▶ _Required action_
Within the entries below, the lines from the one with "The target, an" through the one with "Computed backbone of" are to be set down exactly, both ends kept.

== == ==

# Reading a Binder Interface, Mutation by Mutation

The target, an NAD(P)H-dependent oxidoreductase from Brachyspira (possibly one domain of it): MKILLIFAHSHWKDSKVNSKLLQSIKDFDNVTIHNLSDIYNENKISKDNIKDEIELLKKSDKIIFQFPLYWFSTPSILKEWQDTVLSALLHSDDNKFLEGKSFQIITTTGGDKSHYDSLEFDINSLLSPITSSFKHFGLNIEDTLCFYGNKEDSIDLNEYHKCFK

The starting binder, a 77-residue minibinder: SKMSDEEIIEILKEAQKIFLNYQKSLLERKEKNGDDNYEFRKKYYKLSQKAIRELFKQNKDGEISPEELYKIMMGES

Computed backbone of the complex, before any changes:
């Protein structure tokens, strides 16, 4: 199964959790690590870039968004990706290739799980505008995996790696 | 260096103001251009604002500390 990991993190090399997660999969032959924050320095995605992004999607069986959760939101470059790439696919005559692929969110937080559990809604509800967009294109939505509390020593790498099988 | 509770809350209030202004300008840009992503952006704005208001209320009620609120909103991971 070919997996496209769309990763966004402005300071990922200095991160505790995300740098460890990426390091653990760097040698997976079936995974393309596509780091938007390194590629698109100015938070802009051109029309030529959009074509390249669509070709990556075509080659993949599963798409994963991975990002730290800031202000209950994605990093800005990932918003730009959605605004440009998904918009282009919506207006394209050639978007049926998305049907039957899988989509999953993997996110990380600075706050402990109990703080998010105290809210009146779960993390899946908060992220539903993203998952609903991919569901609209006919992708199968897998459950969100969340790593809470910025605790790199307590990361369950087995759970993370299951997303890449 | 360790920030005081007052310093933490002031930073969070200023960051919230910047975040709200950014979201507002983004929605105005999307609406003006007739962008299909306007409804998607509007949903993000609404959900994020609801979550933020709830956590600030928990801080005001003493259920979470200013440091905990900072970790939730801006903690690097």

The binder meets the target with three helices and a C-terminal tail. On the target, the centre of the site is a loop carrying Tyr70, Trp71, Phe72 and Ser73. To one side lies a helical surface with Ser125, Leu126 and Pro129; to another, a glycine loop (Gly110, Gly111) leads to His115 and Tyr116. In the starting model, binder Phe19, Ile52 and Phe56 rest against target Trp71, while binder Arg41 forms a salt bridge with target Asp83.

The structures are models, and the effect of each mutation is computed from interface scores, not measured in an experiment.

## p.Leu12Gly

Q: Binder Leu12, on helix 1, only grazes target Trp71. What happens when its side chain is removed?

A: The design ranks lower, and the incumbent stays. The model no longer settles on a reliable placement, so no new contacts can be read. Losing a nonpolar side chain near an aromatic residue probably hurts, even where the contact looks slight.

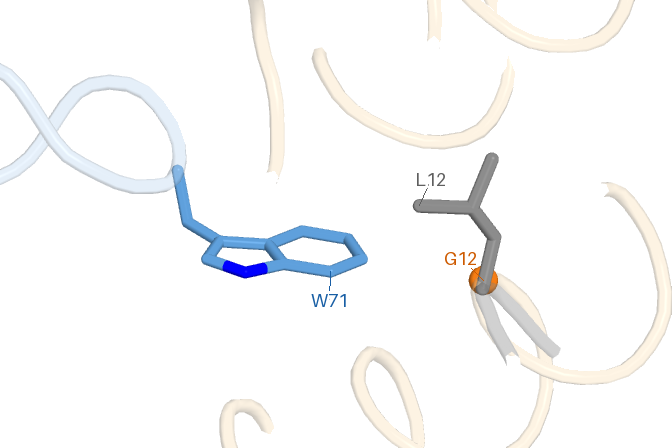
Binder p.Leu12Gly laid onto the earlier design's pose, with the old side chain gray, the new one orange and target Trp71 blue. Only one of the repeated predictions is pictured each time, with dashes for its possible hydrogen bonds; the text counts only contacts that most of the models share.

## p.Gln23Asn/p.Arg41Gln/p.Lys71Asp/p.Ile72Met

== == ==

▶ _Answer box_
The target, an NAD(P)H-dependent oxidoreductase from Brachyspira (possibly one domain of it): MKILLIFAHSHWKDSKVNSKLLQSIKDFDNVTIHNLSDIYNENKISKDNIKDEIELLKKSDKIIFQFPLYWFSTPSILKEWQDTVLSALLHSDDNKFLEGKSFQIITTTGGDKSHYDSLEFDINSLLSPITSSFKHFGLNIEDTLCFYGNKEDSIDLNEYHKCFK

The starting binder, a 77-residue minibinder: SKMSDEEIIEILKEAQKIFLNYQKSLLERKEKNGDDNYEFRKKYYKLSQKAIRELFKQNKDGEISPEELYKIMMGES

Computed backbone of the complex, before any changes:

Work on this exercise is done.